The dictionary definition of “core” reflects the problem. Bing dictionary defines “core” as the “central” or “most important” part of something. Notice the word “or.” Either meaning can be intended.
This goes to an old idea of putting the most important part of something in the middle. In ancient kingdoms, the capital city was often very centrally located, usually near a convenient transportation route (like a river) that offered quick access to all parts of the kingdom (within reason). So, the word core can mean “most important” or it can mean “in the middle.” In the past, those two meanings were synonymous.
But in business, the thing “in the center” is not the most important thing. Porter illustrates this with his (now famous) value chain model:
Porter’s Value Chain. Image source.
What is the most important part of that model? It’s the bottom-half, illustrated as the “primary activities” or value chain. Porter is smart enough to avoid the word “core” because it has the connotation of “in the center” when he wanted to illustrate that value chains are not “in the center.” They traverse “end-to-end”.
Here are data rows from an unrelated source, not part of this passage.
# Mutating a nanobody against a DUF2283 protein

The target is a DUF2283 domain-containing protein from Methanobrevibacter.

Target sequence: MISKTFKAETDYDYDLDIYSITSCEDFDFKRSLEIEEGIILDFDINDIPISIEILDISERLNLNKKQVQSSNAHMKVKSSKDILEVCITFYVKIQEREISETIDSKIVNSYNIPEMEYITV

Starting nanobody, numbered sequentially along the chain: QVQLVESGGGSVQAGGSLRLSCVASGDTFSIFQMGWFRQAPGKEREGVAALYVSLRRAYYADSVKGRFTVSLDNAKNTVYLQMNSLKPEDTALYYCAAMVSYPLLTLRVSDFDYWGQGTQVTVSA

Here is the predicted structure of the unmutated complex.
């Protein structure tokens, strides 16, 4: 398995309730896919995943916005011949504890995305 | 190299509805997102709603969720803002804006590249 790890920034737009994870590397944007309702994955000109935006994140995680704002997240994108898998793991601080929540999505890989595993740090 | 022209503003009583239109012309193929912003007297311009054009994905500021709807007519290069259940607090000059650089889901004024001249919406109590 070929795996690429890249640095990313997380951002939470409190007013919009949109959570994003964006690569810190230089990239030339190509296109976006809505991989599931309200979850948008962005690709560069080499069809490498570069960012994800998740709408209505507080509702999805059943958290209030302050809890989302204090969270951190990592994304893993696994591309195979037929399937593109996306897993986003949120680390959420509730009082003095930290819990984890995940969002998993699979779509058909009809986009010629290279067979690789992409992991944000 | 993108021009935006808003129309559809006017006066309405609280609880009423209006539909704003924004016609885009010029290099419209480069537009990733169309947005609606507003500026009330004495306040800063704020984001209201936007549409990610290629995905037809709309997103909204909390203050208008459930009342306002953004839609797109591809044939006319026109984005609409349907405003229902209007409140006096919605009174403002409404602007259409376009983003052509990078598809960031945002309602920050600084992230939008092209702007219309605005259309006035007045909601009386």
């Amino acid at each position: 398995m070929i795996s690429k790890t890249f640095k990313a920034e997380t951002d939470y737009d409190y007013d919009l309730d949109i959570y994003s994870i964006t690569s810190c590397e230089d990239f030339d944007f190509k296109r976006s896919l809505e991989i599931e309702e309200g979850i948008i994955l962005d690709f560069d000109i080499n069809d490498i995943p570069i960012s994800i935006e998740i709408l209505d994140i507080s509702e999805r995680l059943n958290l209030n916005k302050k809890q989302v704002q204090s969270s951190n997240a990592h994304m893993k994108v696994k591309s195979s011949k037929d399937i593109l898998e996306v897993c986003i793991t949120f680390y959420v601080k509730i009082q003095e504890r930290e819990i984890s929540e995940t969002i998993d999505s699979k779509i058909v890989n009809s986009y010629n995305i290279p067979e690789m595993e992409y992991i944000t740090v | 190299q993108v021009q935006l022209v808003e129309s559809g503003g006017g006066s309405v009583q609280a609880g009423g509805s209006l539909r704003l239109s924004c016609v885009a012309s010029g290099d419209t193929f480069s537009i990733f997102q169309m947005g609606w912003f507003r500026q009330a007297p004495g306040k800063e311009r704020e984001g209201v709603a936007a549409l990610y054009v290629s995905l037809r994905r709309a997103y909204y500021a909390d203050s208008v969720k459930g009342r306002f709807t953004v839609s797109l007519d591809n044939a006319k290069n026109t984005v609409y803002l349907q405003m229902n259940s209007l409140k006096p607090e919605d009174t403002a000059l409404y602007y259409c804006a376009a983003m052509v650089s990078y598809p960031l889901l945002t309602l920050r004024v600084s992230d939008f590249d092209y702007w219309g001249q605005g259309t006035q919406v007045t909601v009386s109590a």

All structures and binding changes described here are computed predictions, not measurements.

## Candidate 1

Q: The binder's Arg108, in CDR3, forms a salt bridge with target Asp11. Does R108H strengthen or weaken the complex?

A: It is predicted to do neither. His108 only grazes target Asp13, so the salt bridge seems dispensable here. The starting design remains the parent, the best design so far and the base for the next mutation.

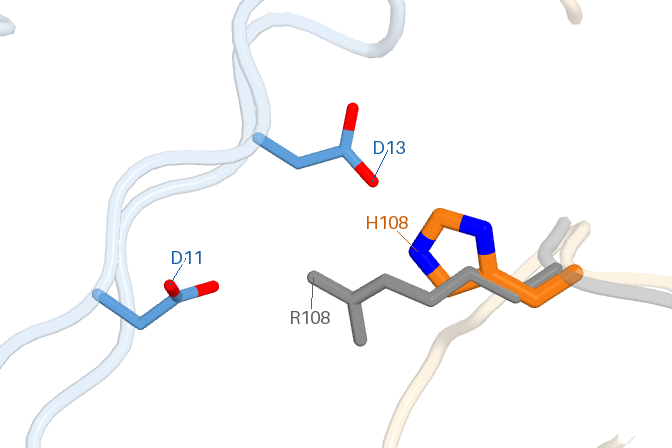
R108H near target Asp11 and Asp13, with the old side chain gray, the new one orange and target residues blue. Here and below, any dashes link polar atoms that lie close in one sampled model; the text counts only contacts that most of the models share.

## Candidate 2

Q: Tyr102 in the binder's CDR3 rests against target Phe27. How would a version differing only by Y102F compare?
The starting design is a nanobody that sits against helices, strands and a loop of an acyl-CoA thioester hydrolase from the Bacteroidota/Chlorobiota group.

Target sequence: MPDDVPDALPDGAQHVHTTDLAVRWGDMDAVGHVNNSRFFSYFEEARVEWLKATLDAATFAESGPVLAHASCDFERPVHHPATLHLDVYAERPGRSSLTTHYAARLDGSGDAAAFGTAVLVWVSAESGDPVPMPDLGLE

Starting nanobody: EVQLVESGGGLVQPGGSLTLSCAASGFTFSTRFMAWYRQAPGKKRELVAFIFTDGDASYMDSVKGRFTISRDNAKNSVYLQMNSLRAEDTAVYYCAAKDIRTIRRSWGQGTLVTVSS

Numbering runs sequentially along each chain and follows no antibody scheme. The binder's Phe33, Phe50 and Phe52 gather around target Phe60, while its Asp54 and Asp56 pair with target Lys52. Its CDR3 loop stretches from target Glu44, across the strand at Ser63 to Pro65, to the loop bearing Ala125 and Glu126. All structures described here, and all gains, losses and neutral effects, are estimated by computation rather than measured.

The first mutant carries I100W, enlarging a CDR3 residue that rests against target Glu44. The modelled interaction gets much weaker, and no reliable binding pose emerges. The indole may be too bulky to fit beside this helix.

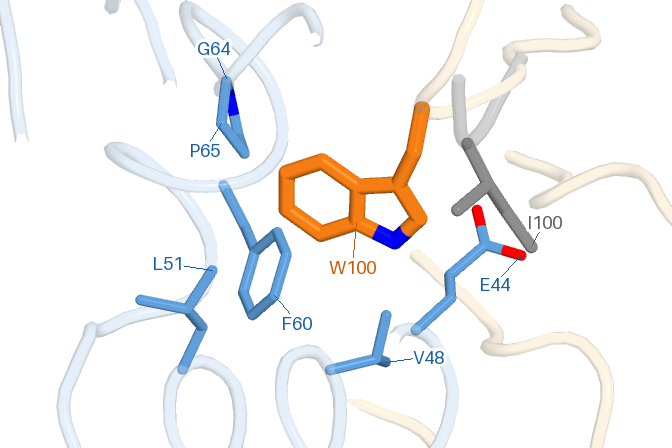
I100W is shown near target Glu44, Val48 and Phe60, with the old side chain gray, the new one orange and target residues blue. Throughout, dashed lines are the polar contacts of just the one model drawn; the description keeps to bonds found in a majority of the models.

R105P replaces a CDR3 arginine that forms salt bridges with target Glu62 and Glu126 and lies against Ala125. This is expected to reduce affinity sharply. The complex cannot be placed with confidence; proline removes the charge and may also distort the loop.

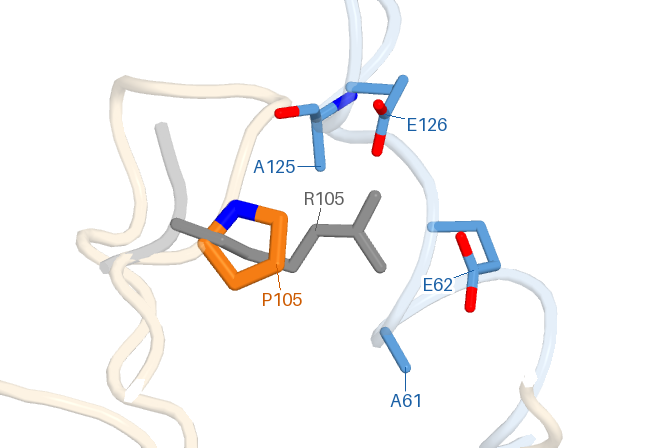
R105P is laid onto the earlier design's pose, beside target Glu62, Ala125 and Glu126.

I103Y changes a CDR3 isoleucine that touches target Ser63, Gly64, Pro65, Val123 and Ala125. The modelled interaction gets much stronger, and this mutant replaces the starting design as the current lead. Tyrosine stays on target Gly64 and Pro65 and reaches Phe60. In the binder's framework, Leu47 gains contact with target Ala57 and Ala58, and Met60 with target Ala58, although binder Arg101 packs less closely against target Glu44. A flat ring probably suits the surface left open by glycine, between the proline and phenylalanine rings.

Porter seems to be somewhat alone in avoiding the term “core.” Many business books and resources use the term “core” when referring to the primary activities. There are countless illustrations, if you bing for images with the search phrase “business core”, where you are looking either at a set of service offerings or a value chain. The following diagram is a business architecture reference model for the hospitality industry. The name of this model: Core Business Domains and Processes.
Core Business Domains and Processes – Hospitality Technology Next Generation Reference Architecture
On the other hand, there are also illustrations of business where “shared” items are at the center, and non-shared items are “at the edge”. Illustrations like this one are also quite easy to find:
Source: United Nations Office for the Coordination of Humanitarian Affairs
In business architecture, do we illustrate “core” things to be “shared things at the center of a circle” or do we mean “core” to be “the most important things?”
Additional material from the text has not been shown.